* **Problem to solve**
Filter the records below for the word "minibinder". Keep each line that has it.

* **Excerpted data**
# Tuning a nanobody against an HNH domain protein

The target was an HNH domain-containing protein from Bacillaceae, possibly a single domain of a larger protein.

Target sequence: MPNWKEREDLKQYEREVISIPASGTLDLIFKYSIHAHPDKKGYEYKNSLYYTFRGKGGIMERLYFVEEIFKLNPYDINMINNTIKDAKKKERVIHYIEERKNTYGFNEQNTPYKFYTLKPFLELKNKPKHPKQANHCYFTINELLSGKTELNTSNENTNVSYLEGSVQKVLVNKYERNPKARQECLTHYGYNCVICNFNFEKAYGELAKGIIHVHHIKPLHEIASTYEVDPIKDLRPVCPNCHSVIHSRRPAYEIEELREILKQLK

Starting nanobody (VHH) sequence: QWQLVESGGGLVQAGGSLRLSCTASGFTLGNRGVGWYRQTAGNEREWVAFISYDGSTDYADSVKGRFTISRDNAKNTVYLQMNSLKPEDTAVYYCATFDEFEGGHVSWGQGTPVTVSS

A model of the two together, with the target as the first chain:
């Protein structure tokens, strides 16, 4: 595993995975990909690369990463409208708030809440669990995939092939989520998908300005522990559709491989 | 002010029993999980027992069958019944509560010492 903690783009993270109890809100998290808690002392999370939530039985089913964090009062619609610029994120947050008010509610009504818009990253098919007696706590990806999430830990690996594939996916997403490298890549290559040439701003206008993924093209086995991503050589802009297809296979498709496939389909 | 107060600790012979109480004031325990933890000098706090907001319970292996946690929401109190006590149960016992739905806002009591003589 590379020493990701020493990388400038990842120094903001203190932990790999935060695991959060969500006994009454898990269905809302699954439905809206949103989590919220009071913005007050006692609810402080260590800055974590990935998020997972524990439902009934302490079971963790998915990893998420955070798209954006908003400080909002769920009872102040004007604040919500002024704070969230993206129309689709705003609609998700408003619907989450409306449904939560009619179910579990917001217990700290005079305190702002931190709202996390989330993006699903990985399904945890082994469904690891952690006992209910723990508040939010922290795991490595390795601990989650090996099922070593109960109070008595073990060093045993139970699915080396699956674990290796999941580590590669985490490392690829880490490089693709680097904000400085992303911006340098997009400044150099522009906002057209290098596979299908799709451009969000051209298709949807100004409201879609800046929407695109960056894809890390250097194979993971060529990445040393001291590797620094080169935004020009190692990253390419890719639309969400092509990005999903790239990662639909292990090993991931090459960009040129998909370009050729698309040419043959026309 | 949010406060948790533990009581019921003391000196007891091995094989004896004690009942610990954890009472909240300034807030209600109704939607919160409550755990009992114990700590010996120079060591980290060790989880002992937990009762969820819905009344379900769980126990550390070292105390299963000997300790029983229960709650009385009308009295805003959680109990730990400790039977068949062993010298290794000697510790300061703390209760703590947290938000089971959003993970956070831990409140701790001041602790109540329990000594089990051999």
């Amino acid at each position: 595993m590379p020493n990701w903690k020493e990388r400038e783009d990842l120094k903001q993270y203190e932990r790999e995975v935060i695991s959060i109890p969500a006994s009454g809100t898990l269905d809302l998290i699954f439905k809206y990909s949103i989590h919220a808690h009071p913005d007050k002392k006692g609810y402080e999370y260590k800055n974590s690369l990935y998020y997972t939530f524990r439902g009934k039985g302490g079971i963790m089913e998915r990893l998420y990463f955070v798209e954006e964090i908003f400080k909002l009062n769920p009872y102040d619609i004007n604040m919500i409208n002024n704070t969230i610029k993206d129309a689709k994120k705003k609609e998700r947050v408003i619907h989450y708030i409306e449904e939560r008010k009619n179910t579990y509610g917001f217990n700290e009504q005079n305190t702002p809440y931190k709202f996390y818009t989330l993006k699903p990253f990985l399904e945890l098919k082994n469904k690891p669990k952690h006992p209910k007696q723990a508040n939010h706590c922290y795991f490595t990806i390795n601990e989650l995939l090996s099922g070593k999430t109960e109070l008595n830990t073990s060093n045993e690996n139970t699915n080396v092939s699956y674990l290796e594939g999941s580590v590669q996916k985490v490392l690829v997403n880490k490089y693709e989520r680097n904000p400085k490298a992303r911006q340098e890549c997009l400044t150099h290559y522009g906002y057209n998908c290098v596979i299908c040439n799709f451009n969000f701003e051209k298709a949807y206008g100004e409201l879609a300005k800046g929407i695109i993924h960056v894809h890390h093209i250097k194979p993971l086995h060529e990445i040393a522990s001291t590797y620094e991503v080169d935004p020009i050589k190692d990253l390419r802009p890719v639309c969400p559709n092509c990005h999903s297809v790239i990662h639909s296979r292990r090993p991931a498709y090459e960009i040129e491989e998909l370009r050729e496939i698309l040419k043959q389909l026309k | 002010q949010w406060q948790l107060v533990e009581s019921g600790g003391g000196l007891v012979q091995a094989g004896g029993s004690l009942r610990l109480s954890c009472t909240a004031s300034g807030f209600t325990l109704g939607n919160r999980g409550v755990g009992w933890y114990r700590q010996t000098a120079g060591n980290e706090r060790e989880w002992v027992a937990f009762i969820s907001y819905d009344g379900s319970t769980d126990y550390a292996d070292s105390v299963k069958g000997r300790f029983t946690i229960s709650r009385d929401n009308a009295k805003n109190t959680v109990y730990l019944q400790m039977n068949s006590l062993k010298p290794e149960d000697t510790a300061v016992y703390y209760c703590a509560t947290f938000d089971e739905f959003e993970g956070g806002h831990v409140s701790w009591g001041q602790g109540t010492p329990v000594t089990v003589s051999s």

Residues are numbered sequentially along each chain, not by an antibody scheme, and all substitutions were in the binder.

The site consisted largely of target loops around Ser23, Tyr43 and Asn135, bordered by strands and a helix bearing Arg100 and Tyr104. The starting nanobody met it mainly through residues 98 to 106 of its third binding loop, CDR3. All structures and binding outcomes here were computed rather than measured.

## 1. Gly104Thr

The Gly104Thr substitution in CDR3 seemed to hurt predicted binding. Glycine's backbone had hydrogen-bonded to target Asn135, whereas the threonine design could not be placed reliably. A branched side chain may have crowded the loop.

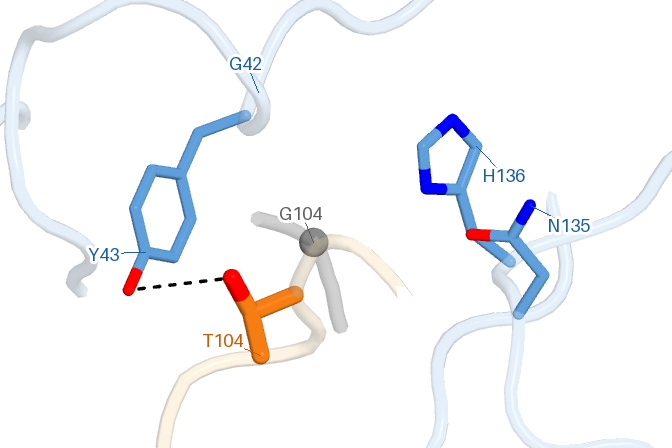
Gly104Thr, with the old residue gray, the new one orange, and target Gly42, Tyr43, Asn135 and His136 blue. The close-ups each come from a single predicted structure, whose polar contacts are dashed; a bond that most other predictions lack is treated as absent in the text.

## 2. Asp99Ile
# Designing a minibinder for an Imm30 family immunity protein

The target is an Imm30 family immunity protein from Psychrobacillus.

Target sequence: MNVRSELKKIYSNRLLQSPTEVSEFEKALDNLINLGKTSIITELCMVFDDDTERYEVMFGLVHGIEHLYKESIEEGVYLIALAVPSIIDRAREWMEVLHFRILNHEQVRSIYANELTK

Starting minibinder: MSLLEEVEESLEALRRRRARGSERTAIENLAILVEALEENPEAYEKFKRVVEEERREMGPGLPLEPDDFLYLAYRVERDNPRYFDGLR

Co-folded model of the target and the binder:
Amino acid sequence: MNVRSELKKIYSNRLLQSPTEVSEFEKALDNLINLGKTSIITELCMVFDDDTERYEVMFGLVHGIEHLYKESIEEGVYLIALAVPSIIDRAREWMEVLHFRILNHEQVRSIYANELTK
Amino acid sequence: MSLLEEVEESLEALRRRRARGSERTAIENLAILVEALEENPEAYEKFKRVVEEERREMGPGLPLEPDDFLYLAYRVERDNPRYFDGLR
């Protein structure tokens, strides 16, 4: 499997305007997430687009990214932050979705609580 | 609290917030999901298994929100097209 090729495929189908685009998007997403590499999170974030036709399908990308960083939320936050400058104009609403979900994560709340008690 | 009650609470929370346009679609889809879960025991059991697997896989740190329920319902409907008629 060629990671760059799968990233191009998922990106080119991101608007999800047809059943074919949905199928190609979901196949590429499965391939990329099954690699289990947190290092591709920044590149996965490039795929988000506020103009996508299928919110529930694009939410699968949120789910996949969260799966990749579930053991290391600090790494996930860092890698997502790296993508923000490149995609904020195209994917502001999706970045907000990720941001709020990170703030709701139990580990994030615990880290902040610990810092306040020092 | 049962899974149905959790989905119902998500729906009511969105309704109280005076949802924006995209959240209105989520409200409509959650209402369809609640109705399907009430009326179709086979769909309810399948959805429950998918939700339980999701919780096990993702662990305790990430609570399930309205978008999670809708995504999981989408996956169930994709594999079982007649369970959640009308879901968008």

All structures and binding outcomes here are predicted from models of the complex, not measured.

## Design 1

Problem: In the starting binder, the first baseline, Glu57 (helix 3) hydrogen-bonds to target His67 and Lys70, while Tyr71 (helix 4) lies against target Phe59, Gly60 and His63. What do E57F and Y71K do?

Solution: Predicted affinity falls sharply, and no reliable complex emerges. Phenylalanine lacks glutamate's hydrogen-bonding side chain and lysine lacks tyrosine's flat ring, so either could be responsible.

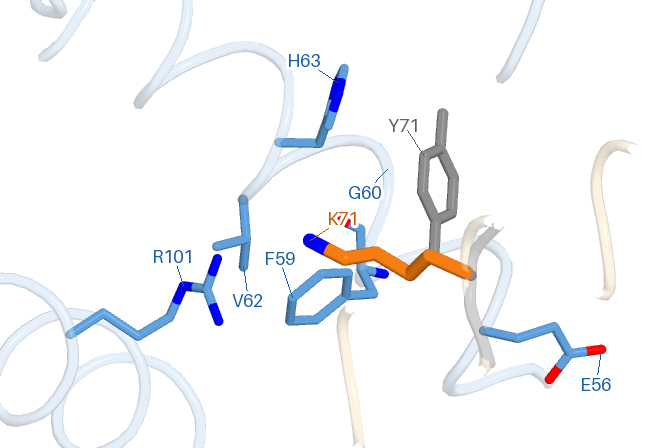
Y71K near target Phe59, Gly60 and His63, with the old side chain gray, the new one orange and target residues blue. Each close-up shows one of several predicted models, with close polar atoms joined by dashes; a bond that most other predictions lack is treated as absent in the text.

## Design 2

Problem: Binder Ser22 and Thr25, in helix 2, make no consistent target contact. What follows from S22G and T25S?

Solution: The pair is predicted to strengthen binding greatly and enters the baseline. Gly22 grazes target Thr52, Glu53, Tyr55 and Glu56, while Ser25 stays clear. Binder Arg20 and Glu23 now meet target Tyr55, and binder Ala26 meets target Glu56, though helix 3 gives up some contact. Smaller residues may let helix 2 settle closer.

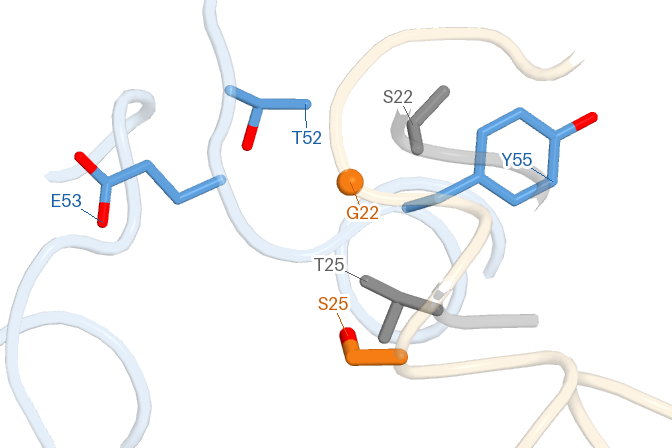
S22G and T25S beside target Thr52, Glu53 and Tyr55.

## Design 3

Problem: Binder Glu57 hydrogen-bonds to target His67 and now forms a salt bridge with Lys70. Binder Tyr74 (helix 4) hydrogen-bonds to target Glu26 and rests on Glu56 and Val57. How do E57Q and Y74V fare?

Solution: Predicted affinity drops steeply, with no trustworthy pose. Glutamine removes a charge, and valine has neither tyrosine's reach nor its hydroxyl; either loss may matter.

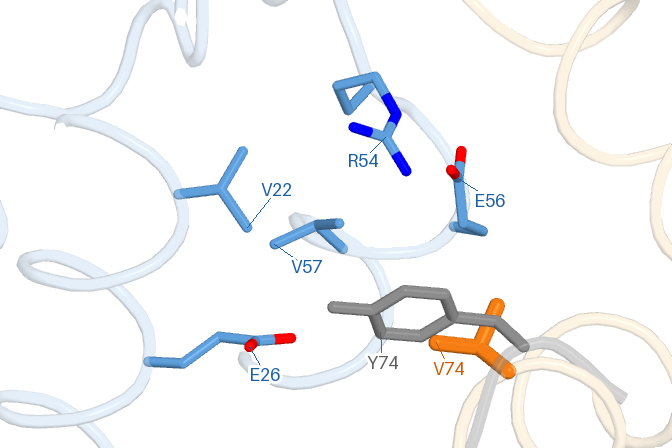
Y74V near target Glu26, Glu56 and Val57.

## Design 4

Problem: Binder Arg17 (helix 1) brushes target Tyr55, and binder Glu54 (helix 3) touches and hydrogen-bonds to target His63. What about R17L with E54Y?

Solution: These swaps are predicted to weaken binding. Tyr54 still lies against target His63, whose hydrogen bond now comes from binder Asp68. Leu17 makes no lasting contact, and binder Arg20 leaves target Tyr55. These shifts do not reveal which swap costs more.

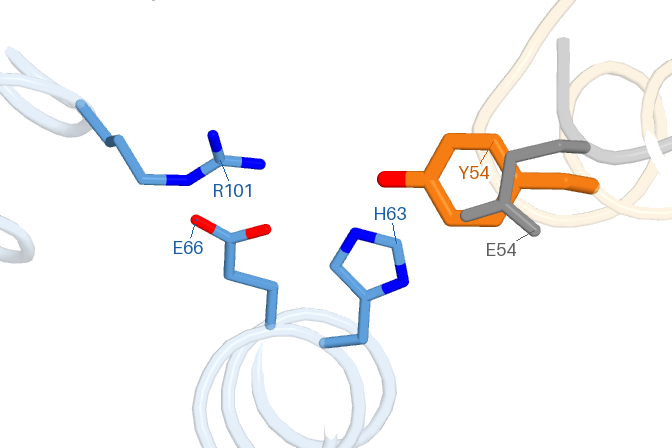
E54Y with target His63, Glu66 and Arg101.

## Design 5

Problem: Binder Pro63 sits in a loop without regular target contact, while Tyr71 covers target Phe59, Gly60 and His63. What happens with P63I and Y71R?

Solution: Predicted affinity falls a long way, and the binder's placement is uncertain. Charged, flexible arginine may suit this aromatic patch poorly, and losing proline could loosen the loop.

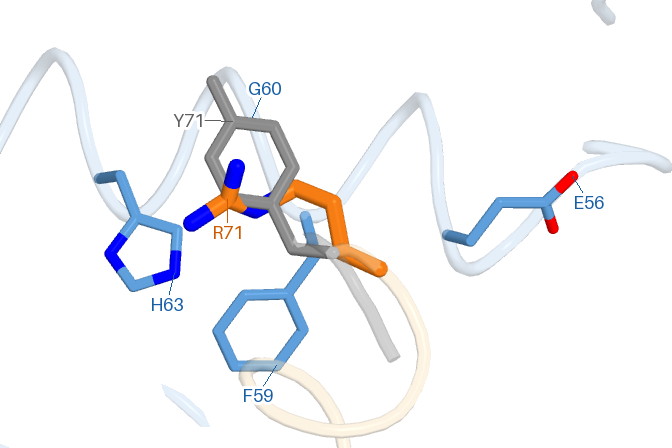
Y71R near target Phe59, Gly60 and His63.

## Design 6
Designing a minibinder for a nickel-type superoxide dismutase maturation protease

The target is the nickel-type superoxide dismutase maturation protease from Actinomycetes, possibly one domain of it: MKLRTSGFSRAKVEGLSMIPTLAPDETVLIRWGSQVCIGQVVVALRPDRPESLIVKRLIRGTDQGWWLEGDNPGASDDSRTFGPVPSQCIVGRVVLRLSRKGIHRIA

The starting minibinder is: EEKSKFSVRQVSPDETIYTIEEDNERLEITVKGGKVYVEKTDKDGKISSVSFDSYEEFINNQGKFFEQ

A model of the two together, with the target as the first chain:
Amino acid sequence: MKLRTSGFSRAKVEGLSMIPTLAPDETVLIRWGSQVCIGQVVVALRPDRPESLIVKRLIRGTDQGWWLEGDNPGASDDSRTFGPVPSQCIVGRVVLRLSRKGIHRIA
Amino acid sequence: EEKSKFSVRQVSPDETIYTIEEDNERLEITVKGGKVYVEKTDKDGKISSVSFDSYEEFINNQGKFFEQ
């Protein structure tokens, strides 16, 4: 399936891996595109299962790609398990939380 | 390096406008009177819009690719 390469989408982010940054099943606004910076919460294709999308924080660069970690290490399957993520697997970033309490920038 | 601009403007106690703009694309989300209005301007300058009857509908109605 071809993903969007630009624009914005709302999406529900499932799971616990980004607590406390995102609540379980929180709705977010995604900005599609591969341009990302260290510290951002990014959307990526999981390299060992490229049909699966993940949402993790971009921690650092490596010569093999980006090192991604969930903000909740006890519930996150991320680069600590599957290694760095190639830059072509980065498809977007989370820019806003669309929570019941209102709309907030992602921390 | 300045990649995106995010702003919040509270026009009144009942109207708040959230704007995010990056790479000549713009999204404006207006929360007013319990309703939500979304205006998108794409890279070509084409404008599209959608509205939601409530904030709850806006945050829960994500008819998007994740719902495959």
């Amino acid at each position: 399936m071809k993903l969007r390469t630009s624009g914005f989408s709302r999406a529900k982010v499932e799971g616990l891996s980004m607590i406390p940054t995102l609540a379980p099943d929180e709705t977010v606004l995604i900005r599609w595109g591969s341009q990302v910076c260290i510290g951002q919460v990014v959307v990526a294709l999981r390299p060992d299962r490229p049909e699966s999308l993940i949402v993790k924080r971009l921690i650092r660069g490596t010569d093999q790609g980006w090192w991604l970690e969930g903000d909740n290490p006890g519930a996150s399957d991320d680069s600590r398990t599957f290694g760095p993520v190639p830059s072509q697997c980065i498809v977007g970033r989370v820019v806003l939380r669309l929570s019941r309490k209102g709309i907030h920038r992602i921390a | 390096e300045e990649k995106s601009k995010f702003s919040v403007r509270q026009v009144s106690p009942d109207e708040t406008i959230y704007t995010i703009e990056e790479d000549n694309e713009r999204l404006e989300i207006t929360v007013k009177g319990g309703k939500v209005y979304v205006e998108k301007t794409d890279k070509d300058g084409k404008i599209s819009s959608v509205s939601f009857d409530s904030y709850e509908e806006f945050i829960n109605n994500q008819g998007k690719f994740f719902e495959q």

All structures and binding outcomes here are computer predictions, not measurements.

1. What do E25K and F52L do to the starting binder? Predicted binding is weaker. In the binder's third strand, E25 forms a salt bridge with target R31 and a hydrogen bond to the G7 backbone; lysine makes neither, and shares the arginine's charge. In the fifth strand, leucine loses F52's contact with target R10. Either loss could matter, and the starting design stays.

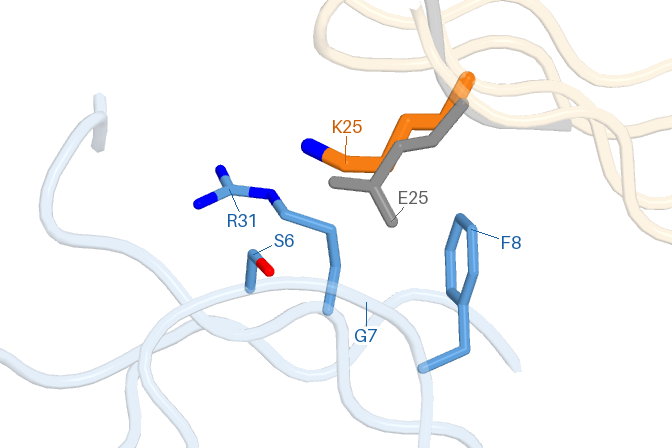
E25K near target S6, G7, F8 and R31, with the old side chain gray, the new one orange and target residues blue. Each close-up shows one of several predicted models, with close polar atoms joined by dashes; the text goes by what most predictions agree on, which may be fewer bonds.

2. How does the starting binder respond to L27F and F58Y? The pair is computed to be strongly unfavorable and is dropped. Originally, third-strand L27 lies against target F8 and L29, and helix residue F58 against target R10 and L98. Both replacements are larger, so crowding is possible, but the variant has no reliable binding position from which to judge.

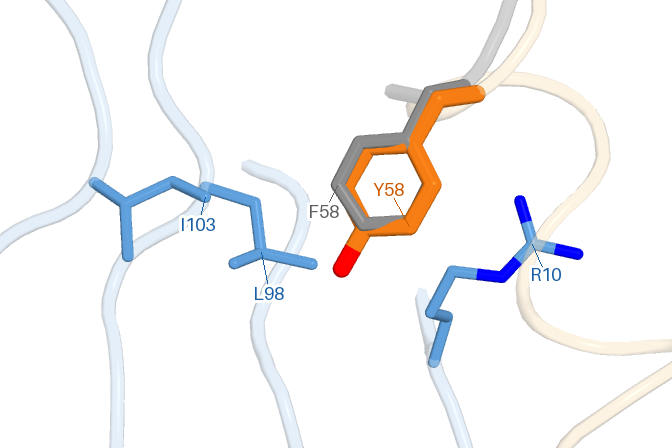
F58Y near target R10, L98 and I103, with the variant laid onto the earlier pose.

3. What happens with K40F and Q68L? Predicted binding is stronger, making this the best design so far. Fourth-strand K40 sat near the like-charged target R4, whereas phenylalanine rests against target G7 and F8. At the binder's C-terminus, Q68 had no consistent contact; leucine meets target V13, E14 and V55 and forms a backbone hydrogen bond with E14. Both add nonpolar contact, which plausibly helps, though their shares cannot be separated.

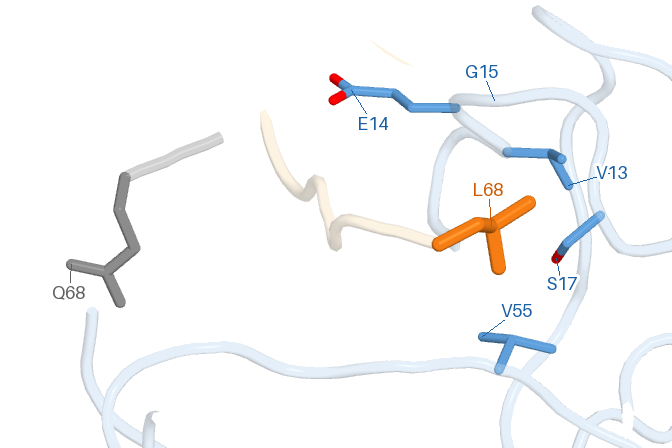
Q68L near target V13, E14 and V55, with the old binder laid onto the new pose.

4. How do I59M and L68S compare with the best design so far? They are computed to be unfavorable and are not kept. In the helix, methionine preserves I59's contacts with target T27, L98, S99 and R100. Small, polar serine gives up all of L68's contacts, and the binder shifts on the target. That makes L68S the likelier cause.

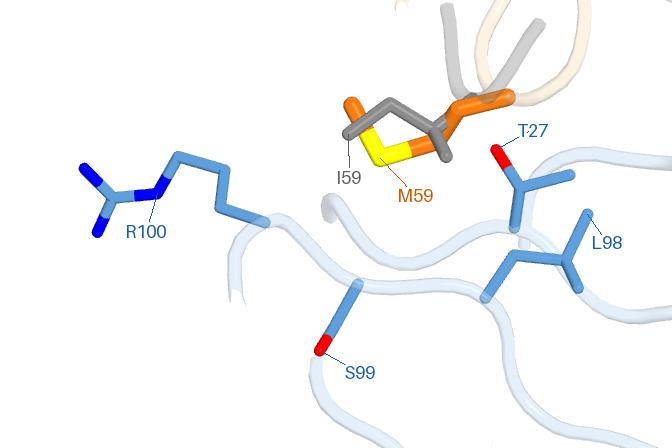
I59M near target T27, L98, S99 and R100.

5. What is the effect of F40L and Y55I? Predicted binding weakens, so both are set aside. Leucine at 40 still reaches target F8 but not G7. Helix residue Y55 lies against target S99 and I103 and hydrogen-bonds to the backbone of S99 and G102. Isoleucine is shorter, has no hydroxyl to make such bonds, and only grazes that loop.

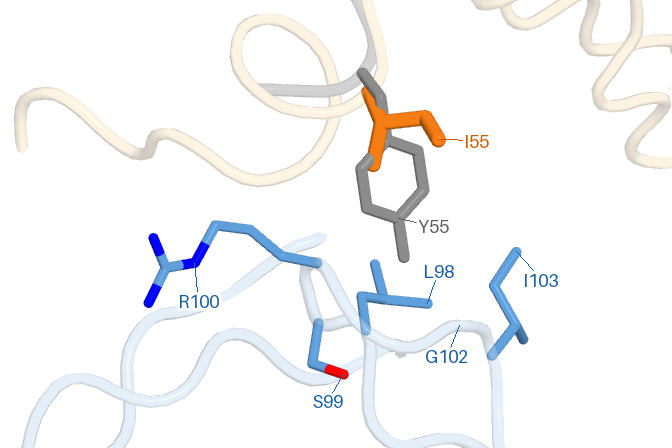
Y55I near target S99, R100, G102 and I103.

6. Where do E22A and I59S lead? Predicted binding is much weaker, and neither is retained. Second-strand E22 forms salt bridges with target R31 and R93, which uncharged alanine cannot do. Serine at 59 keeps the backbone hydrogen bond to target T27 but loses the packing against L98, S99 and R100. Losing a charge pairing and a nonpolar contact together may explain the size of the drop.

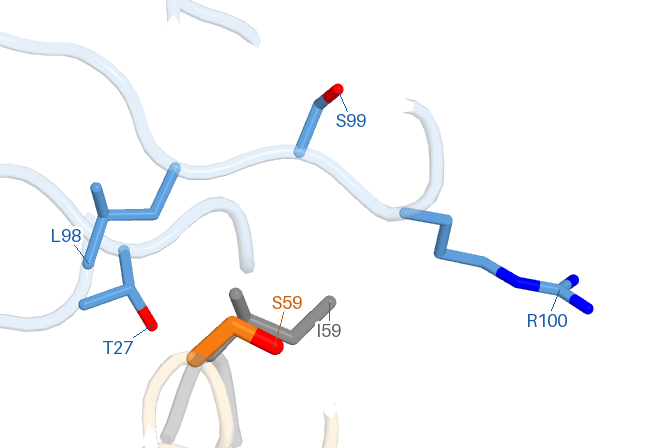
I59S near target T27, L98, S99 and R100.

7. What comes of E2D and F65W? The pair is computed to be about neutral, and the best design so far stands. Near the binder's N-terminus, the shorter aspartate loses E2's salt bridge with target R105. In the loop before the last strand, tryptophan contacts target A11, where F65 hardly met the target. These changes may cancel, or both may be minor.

* **Exercise solution**
# Designing a minibinder for an Imm30 family immunity protein
Starting minibinder: MSLLEEVEESLEALRRRRARGSERTAIENLAILVEALEENPEAYEKFKRVVEEERREMGPGLPLEPDDFLYLAYRVERDNPRYFDGLR
Designing a minibinder for a nickel-type superoxide dismutase maturation protease
The starting minibinder is: EEKSKFSVRQVSPDETIYTIEEDNERLEITVKGGKVYVEKTDKDGKISSVSFDSYEEFINNQGKFFEQ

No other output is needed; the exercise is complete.